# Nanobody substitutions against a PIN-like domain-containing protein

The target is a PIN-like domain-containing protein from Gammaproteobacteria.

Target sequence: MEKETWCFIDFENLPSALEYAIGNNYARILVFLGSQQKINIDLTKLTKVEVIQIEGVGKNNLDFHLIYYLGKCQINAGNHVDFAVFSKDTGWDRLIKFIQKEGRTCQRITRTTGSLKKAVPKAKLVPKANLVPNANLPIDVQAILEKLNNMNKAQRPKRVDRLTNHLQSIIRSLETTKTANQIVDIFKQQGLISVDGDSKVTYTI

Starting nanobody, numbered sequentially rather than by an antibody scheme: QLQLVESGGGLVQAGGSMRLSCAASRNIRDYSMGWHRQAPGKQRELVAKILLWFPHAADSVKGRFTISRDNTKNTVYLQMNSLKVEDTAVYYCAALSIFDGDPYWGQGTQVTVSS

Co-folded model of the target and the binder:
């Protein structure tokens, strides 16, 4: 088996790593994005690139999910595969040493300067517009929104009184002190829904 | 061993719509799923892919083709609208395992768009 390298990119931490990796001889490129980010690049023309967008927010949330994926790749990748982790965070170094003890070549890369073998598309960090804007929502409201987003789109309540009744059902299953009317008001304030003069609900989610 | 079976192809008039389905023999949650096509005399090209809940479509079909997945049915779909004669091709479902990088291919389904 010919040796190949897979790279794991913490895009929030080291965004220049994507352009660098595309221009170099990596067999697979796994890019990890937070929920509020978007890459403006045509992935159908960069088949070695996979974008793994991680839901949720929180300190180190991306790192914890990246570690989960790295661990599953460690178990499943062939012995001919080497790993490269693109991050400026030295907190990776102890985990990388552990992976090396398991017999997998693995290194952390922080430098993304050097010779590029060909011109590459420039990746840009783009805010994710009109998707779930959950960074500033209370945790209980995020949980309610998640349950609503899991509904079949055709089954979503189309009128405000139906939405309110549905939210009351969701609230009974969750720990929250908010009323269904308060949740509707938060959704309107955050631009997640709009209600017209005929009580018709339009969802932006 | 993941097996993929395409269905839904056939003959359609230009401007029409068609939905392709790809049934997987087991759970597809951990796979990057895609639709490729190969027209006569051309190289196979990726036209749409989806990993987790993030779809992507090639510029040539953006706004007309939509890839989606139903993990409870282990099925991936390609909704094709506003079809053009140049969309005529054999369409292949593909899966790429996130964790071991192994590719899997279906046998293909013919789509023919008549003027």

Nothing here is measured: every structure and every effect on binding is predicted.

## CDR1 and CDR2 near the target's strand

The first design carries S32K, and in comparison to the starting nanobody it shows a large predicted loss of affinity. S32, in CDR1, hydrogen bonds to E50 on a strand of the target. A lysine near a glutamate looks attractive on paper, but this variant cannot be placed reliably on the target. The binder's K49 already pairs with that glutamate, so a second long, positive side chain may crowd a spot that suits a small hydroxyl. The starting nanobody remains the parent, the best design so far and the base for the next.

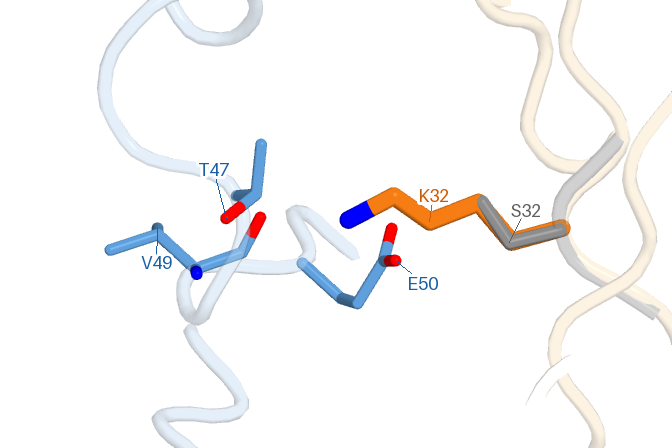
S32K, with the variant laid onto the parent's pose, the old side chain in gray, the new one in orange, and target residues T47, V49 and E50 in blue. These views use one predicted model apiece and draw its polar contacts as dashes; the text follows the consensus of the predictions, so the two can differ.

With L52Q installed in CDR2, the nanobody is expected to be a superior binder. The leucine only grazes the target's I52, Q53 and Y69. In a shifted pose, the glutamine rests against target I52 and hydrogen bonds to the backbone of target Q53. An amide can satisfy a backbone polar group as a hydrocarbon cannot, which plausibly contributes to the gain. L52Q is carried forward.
········
Every record above should be written out again exactly; the pictures stay out of the copy.

Result:
# Nanobody substitutions against a PIN-like domain-containing protein

The target is a PIN-like domain-containing protein from Gammaproteobacteria.

Target sequence: MEKETWCFIDFENLPSALEYAIGNNYARILVFLGSQQKINIDLTKLTKVEVIQIEGVGKNNLDFHLIYYLGKCQINAGNHVDFAVFSKDTGWDRLIKFIQKEGRTCQRITRTTGSLKKAVPKAKLVPKANLVPNANLPIDVQAILEKLNNMNKAQRPKRVDRLTNHLQSIIRSLETTKTANQIVDIFKQQGLISVDGDSKVTYTI

Starting nanobody, numbered sequentially rather than by an antibody scheme: QLQLVESGGGLVQAGGSMRLSCAASRNIRDYSMGWHRQAPGKQRELVAKILLWFPHAADSVKGRFTISRDNTKNTVYLQMNSLKVEDTAVYYCAALSIFDGDPYWGQGTQVTVSS

Co-folded model of the target and the binder:
């Protein structure tokens, strides 16, 4: 088996790593994005690139999910595969040493300067517009929104009184002190829904 | 061993719509799923892919083709609208395992768009 390298990119931490990796001889490129980010690049023309967008927010949330994926790749990748982790965070170094003890070549890369073998598309960090804007929502409201987003789109309540009744059902299953009317008001304030003069609900989610 | 079976192809008039389905023999949650096509005399090209809940479509079909997945049915779909004669091709479902990088291919389904 010919040796190949897979790279794991913490895009929030080291965004220049994507352009660098595309221009170099990596067999697979796994890019990890937070929920509020978007890459403006045509992935159908960069088949070695996979974008793994991680839901949720929180300190180190991306790192914890990246570690989960790295661990599953460690178990499943062939012995001919080497790993490269693109991050400026030295907190990776102890985990990388552990992976090396398991017999997998693995290194952390922080430098993304050097010779590029060909011109590459420039990746840009783009805010994710009109998707779930959950960074500033209370945790209980995020949980309610998640349950609503899991509904079949055709089954979503189309009128405000139906939405309110549905939210009351969701609230009974969750720990929250908010009323269904308060949740509707938060959704309107955050631009997640709009209600017209005929009580018709339009969802932006 | 993941097996993929395409269905839904056939003959359609230009401007029409068609939905392709790809049934997987087991759970597809951990796979990057895609639709490729190969027209006569051309190289196979990726036209749409989806990993987790993030779809992507090639510029040539953006706004007309939509890839989606139903993990409870282990099925991936390609909704094709506003079809053009140049969309005529054999369409292949593909899966790429996130964790071991192994590719899997279906046998293909013919789509023919008549003027």

Nothing here is measured: every structure and every effect on binding is predicted.

## CDR1 and CDR2 near the target's strand

The first design carries S32K, and in comparison to the starting nanobody it shows a large predicted loss of affinity. S32, in CDR1, hydrogen bonds to E50 on a strand of the target. A lysine near a glutamate looks attractive on paper, but this variant cannot be placed reliably on the target. The binder's K49 already pairs with that glutamate, so a second long, positive side chain may crowd a spot that suits a small hydroxyl. The starting nanobody remains the parent, the best design so far and the base for the next.

S32K, with the variant laid onto the parent's pose, the old side chain in gray, the new one in orange, and target residues T47, V49 and E50 in blue. These views use one predicted model apiece and draw its polar contacts as dashes; the text follows the consensus of the predictions, so the two can differ.

With L52Q installed in CDR2, the nanobody is expected to be a superior binder. The leucine only grazes the target's I52, Q53 and Y69. In a shifted pose, the glutamine rests against target I52 and hydrogen bonds to the backbone of target Q53. An amide can satisfy a backbone polar group as a hydrocarbon cannot, which plausibly contributes to the gain. L52Q is carried forward.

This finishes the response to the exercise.